### TASK DIRECTIONS
Track down every line below that holds "near" and copy it.

### Stored data entries
____
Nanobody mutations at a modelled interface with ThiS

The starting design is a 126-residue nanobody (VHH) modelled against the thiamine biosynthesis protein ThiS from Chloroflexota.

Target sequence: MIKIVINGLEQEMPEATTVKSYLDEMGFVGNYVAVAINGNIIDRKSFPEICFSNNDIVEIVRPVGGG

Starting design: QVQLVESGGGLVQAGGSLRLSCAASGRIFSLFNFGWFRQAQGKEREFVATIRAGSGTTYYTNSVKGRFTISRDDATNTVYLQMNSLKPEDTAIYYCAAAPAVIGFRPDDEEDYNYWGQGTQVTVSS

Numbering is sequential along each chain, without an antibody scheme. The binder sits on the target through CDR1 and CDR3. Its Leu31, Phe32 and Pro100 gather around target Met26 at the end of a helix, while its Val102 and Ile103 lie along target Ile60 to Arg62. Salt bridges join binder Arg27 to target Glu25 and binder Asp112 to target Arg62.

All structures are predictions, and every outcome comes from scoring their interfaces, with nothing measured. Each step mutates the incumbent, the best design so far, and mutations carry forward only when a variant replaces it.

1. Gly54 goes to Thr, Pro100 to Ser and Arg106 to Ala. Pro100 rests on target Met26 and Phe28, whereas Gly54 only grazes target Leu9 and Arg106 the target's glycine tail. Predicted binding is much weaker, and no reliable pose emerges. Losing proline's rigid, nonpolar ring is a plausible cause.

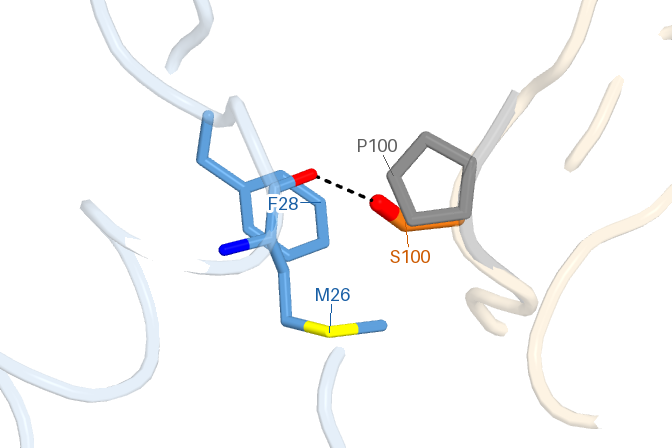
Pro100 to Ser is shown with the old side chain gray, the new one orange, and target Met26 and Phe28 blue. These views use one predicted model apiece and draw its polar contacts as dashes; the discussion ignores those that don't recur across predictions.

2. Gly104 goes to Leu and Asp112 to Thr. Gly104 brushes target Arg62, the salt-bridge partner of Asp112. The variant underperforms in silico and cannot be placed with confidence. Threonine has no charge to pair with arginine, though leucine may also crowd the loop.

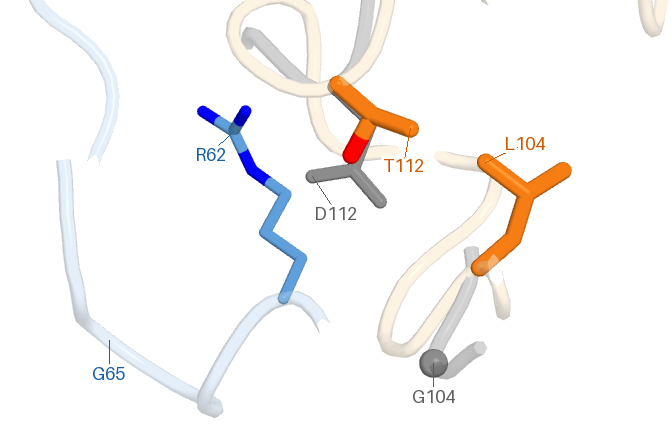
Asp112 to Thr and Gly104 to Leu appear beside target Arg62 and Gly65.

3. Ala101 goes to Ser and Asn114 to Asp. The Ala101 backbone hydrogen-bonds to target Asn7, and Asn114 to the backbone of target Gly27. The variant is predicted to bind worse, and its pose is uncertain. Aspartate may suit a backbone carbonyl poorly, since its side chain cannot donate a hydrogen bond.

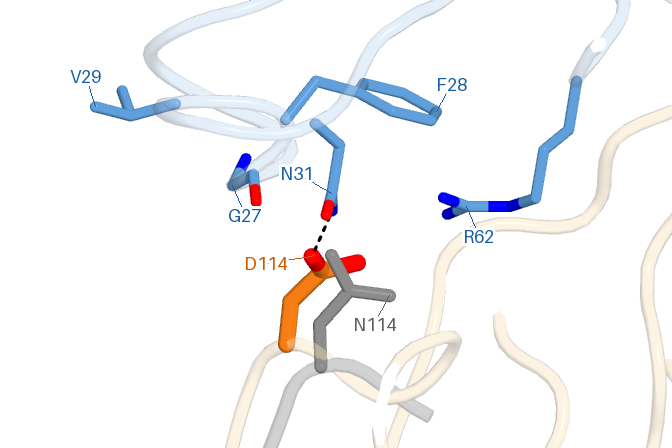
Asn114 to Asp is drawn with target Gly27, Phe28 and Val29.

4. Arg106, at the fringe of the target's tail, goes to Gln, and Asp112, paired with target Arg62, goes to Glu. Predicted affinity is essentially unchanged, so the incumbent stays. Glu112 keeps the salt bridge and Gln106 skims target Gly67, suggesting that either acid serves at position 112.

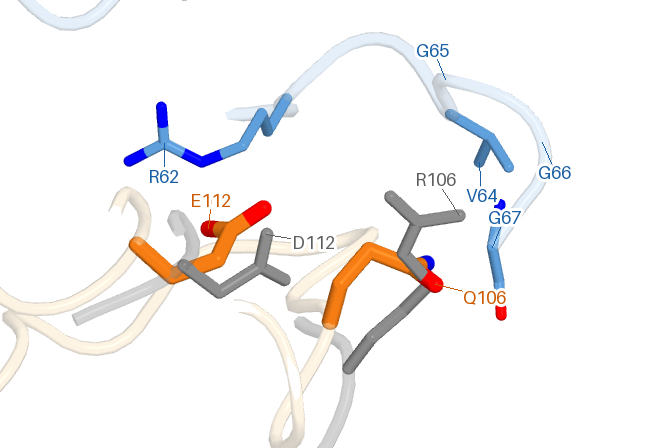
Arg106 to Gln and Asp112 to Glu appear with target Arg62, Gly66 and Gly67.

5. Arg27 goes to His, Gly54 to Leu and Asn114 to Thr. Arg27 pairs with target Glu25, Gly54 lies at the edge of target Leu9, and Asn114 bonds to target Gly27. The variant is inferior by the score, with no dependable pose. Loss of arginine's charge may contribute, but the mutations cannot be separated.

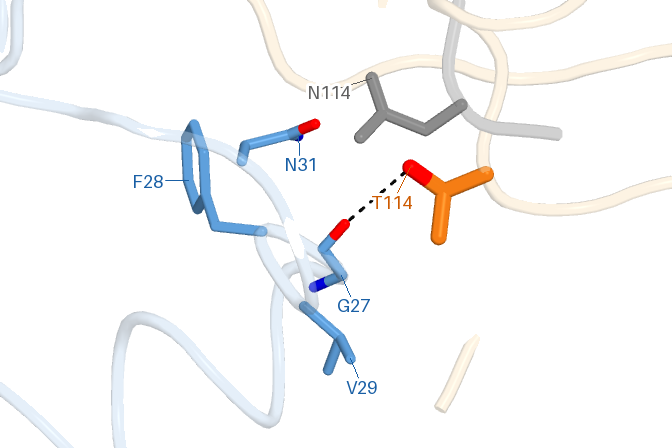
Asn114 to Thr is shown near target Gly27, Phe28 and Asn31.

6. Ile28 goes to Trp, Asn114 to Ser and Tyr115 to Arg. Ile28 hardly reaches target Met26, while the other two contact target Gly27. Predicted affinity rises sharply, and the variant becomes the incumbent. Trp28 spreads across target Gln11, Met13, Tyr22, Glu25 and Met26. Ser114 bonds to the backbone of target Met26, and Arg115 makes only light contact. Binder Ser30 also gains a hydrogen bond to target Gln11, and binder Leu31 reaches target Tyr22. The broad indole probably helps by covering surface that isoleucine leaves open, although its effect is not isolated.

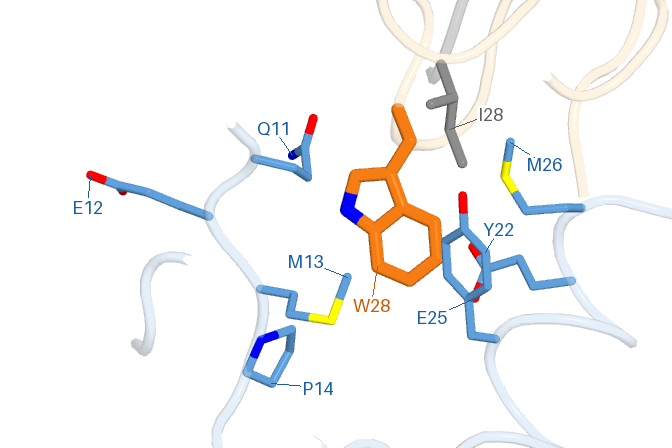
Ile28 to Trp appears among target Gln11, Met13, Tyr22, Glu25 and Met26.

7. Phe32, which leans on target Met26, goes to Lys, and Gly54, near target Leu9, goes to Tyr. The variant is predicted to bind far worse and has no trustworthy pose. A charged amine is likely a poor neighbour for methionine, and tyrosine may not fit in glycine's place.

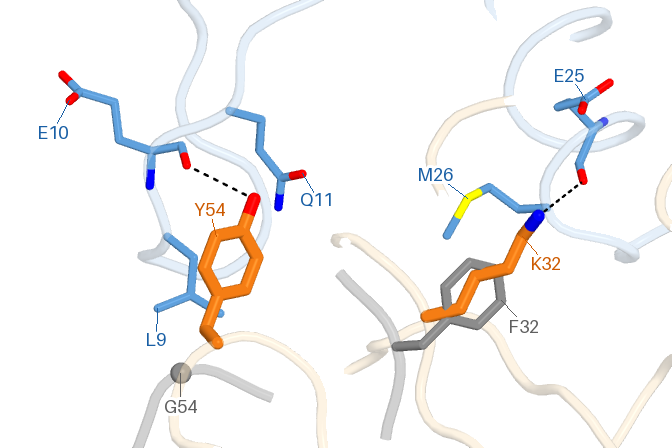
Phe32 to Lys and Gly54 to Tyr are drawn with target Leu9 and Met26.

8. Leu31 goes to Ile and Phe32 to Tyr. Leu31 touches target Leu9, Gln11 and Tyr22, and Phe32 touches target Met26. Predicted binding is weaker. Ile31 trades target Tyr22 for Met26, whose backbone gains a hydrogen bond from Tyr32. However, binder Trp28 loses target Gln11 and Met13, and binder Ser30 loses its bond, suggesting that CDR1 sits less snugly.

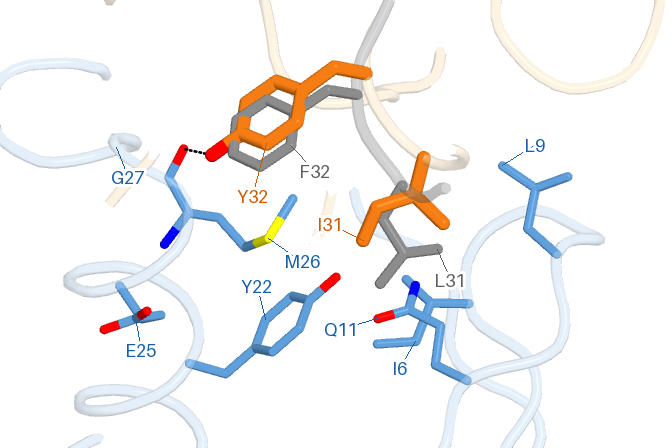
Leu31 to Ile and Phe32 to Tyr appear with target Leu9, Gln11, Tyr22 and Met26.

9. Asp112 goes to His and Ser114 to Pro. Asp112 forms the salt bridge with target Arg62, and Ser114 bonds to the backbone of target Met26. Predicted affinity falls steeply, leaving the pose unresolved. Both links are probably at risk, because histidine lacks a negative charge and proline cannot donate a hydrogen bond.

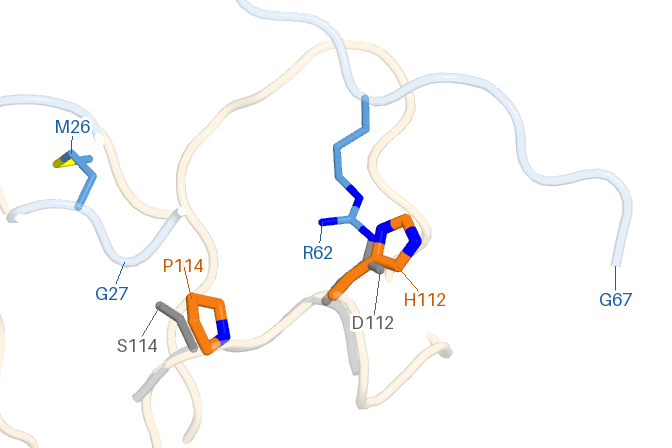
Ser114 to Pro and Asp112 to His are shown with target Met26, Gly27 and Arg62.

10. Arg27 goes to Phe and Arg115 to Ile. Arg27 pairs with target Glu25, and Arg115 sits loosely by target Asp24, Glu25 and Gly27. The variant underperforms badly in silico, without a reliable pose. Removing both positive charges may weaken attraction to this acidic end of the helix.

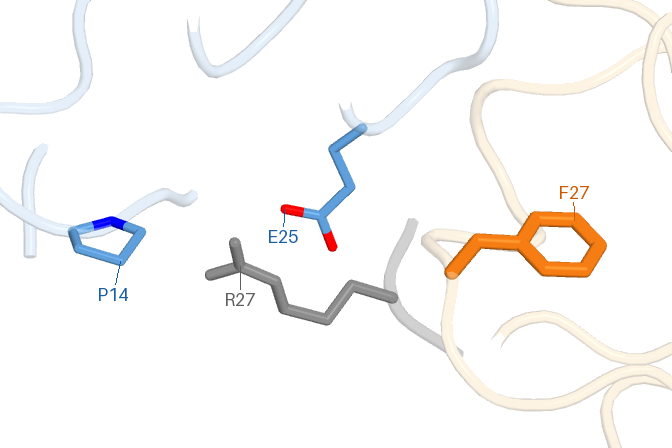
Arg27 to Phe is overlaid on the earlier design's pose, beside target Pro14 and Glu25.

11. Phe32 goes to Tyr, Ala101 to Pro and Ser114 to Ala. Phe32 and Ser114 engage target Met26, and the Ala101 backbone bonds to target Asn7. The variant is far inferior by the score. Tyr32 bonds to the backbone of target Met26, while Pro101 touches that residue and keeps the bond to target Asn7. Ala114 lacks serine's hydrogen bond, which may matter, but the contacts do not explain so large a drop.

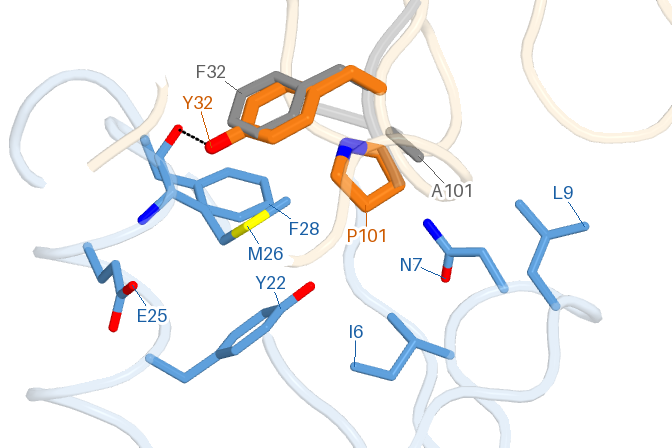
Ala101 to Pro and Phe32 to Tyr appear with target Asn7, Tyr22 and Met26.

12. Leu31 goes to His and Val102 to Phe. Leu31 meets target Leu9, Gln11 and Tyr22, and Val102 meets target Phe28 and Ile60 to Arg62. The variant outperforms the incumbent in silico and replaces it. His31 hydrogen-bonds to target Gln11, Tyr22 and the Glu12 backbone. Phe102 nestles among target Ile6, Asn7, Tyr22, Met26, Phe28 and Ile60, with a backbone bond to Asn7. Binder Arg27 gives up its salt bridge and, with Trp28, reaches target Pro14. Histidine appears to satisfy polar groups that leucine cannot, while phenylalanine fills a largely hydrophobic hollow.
____
### WRITTEN REPLY
Asn114 to Thr is shown near target Gly27, Phe28 and Asn31.
7. Phe32, which leans on target Met26, goes to Lys, and Gly54, near target Leu9, goes to Tyr. The variant is predicted to bind far worse and has no trustworthy pose. A charged amine is likely a poor neighbour for methionine, and tyrosine may not fit in glycine's place.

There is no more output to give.